Data excerpts:
━━━━━━━━━━━━━━━━
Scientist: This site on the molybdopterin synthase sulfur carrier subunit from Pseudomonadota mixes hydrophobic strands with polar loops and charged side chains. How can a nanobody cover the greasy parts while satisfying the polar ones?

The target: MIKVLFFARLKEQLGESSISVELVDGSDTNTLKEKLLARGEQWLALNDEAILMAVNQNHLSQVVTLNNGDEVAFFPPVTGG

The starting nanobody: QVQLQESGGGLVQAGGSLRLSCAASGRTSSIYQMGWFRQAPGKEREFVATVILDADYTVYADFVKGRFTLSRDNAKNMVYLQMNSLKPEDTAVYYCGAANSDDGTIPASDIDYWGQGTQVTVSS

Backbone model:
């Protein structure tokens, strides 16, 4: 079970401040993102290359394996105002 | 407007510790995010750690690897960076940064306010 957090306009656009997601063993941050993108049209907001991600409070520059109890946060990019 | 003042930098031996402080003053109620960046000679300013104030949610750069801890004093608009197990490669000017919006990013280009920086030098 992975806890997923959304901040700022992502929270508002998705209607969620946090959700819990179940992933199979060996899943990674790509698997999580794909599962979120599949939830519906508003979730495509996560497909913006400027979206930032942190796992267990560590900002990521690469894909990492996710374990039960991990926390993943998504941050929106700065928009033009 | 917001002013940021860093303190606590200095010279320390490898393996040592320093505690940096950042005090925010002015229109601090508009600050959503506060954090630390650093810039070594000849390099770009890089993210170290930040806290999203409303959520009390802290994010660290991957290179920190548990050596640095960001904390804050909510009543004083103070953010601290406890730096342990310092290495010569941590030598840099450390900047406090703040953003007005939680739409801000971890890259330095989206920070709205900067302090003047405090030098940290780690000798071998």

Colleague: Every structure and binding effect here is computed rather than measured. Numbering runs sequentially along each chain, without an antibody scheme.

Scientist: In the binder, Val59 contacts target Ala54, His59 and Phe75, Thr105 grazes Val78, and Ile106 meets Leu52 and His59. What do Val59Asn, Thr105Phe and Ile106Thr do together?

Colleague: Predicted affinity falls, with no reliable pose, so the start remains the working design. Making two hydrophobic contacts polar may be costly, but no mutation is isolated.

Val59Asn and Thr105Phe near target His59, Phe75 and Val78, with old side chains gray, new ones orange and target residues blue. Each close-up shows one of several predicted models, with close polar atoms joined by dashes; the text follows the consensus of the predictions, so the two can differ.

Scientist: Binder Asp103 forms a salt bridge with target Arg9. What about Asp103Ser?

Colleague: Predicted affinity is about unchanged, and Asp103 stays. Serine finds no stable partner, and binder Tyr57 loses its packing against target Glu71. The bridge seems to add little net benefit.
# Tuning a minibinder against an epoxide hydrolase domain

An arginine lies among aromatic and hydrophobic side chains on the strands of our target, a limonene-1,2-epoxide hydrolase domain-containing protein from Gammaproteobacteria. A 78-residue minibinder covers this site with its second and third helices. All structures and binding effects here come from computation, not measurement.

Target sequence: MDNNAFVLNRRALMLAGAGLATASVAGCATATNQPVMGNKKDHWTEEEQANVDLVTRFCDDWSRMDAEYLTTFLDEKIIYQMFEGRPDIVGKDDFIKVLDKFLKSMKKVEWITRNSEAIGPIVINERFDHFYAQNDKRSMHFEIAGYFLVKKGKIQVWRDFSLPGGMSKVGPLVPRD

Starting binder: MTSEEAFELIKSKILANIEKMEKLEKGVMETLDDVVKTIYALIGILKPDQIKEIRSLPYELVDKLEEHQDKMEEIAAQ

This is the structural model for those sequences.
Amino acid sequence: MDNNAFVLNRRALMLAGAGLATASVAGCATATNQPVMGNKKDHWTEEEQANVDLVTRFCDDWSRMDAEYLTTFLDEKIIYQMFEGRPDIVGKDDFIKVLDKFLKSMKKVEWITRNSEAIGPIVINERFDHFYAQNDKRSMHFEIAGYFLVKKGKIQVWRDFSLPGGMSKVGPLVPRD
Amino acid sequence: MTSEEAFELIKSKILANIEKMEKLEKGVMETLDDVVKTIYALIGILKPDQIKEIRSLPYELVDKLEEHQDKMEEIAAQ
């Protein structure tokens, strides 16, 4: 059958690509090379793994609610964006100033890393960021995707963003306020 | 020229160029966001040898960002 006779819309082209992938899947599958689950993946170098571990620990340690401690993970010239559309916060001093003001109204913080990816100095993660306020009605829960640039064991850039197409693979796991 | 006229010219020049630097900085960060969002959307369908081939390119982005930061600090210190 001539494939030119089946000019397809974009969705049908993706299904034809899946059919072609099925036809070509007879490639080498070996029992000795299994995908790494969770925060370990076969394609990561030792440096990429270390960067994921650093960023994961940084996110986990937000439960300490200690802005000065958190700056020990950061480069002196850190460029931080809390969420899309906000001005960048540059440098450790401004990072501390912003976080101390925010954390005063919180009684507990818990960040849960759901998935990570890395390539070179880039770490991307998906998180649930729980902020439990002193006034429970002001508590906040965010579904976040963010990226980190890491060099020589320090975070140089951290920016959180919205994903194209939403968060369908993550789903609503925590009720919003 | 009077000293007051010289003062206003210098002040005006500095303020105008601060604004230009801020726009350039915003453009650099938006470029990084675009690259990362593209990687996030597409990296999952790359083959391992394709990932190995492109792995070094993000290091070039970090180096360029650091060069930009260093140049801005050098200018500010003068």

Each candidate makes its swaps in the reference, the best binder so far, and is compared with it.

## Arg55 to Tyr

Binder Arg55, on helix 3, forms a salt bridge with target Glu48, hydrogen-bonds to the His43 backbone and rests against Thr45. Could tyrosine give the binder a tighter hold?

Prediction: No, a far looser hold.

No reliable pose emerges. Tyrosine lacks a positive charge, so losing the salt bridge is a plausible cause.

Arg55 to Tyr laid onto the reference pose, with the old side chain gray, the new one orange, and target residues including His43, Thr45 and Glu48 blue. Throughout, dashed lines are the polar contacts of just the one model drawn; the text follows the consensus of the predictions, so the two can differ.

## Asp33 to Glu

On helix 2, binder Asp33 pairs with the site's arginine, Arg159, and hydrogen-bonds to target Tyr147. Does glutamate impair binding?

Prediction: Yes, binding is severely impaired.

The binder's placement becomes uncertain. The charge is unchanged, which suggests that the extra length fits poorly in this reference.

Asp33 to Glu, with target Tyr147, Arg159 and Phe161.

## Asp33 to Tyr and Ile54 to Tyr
━━━━━━━━━━━━━━━━
HOW TO COMPLETE THIS TASK >> Whenever the word "hydrolase" shows up in a line of the entries, copy that line.

THE ANSWER >>
# Tuning a minibinder against an epoxide hydrolase domain
An arginine lies among aromatic and hydrophobic side chains on the strands of our target, a limonene-1,2-epoxide hydrolase domain-containing protein from Gammaproteobacteria. A 78-residue minibinder covers this site with its second and third helices. All structures and binding effects here come from computation, not measurement.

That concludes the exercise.